All'ospedale civile di Verona iniziava la lunga battaglia per la vita di Mario Riva. Per una intera settimana si alternarono notizie preoccupanti e rassicuranti, cadute e riprese, arrivo di nuovi medicinali e mancate intuizioni. La cartella clinica del presentatore si presentava più critica del previsto già in partenza.


Morì il 1 settembre, epitaffio di un anno che già aveva visto la prematura scomparsa di Fausto Coppi e Fred Buscaglione tre miti che con la loro scomparsa entrarono nella leggenda. Due giorni dopo, il 3 settembre, la salma arrivò a Roma. Nella chiesa del Sacro Cuore di Maria, a piazza Euclide, c'erano duecentocinquantamila persone.

Il mondo dello spettacolo al gran completo (Aldo Fabrizi, Maurzio Arena, NinoTaranto, Gino Cervi, Alberto Sordi, Nino Manfredi) e una folla di sinceri appassionati fin dalle prime ore del mattino ad aspettare, sotto un caldo asfissiante, il feretro che arrivò solo alle due di pomeriggio, quando il termometro sfiorava i quaranta gradi. 

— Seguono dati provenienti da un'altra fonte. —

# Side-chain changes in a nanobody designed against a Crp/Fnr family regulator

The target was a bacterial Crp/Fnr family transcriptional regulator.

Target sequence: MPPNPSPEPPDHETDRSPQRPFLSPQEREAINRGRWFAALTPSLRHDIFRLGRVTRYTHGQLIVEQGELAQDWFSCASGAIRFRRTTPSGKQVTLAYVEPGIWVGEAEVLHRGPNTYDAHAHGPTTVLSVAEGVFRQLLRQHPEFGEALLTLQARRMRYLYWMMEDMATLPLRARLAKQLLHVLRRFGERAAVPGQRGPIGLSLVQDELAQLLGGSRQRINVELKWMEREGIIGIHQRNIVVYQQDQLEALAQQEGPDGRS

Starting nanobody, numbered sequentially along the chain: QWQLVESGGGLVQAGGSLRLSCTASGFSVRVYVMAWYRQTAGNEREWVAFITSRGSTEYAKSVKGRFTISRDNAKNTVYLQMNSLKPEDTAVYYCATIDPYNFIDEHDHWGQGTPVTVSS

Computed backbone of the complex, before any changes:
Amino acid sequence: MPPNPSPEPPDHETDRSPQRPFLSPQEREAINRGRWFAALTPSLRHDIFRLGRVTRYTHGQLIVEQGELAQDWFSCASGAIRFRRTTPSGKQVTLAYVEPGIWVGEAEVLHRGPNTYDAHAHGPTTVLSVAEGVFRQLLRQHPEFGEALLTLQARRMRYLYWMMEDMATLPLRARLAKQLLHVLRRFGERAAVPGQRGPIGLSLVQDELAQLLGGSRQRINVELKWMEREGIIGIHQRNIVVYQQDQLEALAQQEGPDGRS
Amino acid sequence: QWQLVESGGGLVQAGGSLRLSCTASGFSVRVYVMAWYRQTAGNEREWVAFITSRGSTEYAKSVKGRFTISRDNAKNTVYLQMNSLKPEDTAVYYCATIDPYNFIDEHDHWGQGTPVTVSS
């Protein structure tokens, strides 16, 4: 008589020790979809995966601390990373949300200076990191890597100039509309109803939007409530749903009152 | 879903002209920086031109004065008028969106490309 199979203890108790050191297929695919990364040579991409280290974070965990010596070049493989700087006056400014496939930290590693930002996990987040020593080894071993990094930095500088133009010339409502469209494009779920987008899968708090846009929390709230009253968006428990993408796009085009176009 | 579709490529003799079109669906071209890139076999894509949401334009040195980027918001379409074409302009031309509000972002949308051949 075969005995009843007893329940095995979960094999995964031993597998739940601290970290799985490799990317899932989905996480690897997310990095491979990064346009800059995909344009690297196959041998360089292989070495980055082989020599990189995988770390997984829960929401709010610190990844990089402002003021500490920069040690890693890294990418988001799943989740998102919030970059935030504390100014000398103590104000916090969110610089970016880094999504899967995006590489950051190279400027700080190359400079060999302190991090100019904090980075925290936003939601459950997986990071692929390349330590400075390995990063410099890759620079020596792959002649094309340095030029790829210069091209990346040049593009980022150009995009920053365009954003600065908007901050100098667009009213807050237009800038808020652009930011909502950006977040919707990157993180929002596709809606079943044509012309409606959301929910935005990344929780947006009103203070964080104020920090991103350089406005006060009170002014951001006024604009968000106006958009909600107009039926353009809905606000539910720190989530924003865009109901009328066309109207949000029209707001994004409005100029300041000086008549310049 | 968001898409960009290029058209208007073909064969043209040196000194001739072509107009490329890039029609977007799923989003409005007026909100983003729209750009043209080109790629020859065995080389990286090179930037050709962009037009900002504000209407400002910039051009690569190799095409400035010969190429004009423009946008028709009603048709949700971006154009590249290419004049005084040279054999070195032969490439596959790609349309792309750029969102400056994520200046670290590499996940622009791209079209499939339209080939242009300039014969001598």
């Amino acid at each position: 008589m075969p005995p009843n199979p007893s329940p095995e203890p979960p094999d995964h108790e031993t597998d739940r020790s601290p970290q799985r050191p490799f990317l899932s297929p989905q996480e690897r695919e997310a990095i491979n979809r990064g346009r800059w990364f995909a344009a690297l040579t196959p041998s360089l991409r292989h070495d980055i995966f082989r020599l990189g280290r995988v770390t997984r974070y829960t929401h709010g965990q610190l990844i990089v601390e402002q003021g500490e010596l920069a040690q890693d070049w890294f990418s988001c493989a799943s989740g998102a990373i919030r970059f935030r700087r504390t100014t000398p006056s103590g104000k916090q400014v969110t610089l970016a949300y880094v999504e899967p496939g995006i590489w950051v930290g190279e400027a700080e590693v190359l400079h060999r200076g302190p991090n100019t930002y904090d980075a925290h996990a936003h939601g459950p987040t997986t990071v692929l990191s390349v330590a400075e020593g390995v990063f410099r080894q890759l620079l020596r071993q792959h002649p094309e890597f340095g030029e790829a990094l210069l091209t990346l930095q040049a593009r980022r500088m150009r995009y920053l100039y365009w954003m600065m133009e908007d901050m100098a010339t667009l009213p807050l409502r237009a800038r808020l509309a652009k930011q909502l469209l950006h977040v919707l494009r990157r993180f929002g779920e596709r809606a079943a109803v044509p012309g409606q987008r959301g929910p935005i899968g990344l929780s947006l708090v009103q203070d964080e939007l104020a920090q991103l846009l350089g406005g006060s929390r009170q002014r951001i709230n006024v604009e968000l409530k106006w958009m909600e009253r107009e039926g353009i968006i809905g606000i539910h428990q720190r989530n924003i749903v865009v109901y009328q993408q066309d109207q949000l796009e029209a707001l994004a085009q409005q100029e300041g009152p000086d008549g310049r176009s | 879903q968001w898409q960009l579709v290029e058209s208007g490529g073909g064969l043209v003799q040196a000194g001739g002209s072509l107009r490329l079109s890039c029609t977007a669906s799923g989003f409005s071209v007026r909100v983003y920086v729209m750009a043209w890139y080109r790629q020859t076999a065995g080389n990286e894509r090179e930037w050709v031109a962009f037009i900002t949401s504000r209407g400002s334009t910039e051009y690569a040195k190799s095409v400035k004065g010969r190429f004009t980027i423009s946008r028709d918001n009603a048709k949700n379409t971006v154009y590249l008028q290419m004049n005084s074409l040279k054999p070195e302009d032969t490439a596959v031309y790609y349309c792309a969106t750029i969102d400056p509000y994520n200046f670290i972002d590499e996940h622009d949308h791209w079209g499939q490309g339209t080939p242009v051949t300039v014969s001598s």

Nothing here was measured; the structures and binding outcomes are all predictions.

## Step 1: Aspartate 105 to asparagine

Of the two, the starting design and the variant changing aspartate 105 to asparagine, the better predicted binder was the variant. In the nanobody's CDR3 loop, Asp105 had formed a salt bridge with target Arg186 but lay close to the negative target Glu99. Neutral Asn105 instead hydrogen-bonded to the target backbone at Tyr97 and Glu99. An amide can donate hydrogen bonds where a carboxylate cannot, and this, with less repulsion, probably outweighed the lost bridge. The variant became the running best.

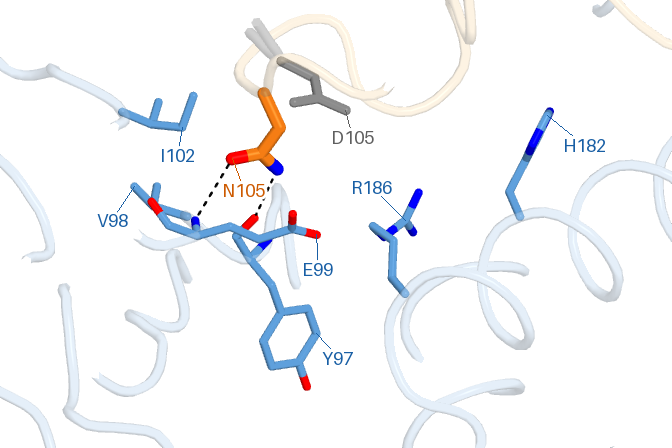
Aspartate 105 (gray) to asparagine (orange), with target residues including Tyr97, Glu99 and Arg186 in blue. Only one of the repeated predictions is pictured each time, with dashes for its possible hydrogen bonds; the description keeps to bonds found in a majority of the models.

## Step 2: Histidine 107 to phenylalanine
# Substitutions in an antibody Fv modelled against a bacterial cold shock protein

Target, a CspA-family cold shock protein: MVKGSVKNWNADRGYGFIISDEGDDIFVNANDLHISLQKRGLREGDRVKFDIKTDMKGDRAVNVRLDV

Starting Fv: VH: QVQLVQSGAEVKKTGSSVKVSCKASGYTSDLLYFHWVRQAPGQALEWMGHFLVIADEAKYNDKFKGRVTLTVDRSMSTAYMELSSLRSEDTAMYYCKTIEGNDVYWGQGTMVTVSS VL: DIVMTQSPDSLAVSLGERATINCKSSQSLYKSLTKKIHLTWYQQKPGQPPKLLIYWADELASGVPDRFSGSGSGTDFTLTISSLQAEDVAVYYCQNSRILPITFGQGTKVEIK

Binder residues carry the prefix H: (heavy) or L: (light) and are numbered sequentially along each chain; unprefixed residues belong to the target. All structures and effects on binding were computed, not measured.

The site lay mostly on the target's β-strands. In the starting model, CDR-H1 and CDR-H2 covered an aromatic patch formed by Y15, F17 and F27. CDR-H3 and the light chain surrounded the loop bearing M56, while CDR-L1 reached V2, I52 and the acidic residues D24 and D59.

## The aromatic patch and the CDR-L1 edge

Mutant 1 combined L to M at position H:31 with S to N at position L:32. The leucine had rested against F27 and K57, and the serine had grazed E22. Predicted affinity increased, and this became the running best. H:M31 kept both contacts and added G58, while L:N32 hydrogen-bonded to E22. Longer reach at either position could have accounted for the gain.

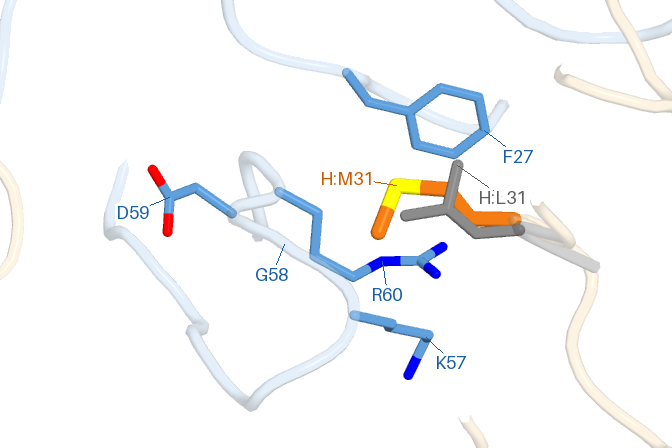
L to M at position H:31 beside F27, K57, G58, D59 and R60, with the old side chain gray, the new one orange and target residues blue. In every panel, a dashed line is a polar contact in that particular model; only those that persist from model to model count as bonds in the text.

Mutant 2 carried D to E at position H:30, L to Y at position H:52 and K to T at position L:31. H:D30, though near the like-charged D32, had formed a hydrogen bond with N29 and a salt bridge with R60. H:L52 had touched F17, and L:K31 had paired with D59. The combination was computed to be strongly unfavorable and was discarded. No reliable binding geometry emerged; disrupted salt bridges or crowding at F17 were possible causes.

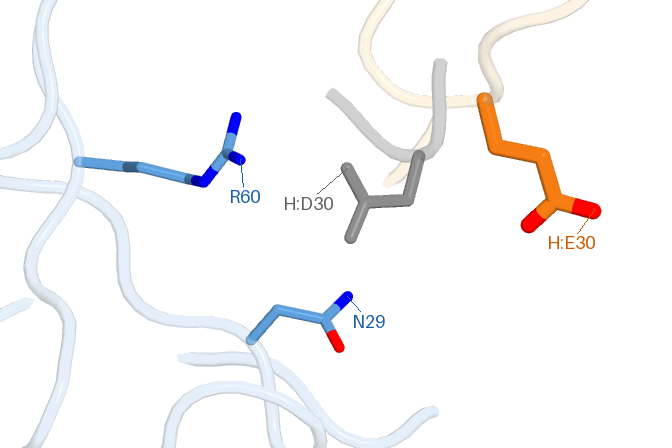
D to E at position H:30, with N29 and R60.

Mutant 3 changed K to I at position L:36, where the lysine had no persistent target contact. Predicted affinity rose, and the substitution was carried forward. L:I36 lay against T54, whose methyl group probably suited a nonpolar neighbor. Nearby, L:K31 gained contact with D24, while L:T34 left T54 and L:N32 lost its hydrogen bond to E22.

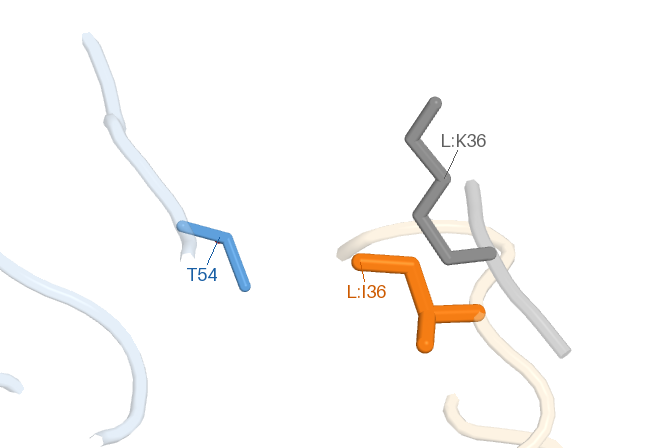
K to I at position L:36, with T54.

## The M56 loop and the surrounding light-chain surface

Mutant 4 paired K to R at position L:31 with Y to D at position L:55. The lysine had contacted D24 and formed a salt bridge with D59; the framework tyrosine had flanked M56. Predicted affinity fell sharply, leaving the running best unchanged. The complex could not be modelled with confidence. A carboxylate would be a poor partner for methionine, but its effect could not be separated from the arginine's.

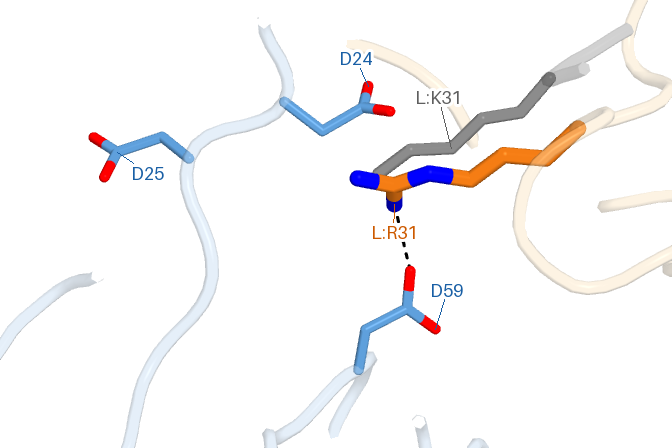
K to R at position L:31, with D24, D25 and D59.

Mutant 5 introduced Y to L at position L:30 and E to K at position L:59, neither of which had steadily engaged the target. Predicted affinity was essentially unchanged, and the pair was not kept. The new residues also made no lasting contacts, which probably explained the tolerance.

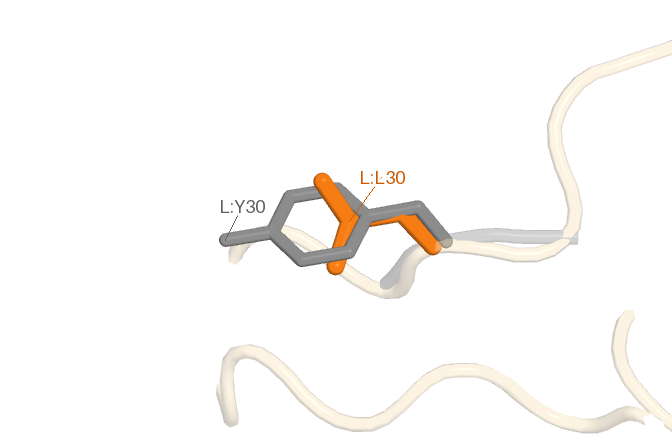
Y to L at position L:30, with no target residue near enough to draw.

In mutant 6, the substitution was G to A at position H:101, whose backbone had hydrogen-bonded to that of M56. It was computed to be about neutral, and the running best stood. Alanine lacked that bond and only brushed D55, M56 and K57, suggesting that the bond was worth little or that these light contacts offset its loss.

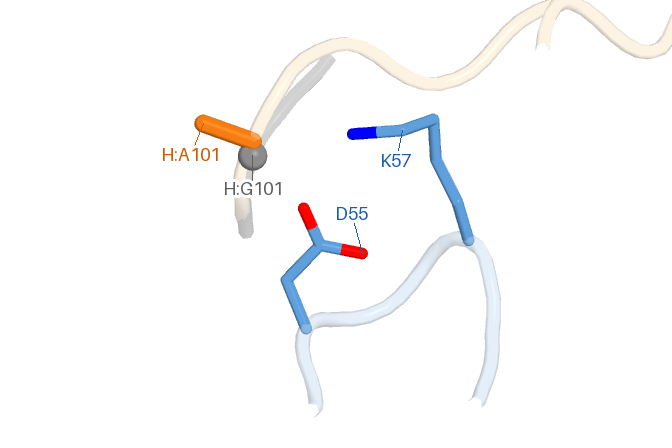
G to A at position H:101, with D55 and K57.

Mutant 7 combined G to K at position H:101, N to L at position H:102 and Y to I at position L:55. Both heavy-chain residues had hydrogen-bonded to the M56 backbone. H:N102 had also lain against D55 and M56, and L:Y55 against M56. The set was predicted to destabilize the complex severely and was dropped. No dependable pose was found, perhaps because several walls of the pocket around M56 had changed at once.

Mario era nato a Roma nel 1913, vero nome Mariuccio Bonavolontà, aveva alle spalle una robusta carriera di attore comico: giovanissimo negli anni '40 aveva esordito con spettacoli per i soldati italiani; nell'immediato dopoguerra era passato all'avanspettacolo e subito dopo, per tutti gli anni '50, nella rivista e nella commedia musicale.

Nel suo lavoro aveva collaborato con molti, destinati poi a rappresentare la storia dello spettacolo italiano: tra gli autori di rivista, Michele Galdieri, con il quale dette vita con Totò, Anna Magnani, Paola Borboni ad una lunga stagione di spettacoli al Teatro Valle di Roma. Poi, nel periodo napoletano, con la Compagnia di Peppino De Filippo, a fianco di Beniamino e Pupella Maggio.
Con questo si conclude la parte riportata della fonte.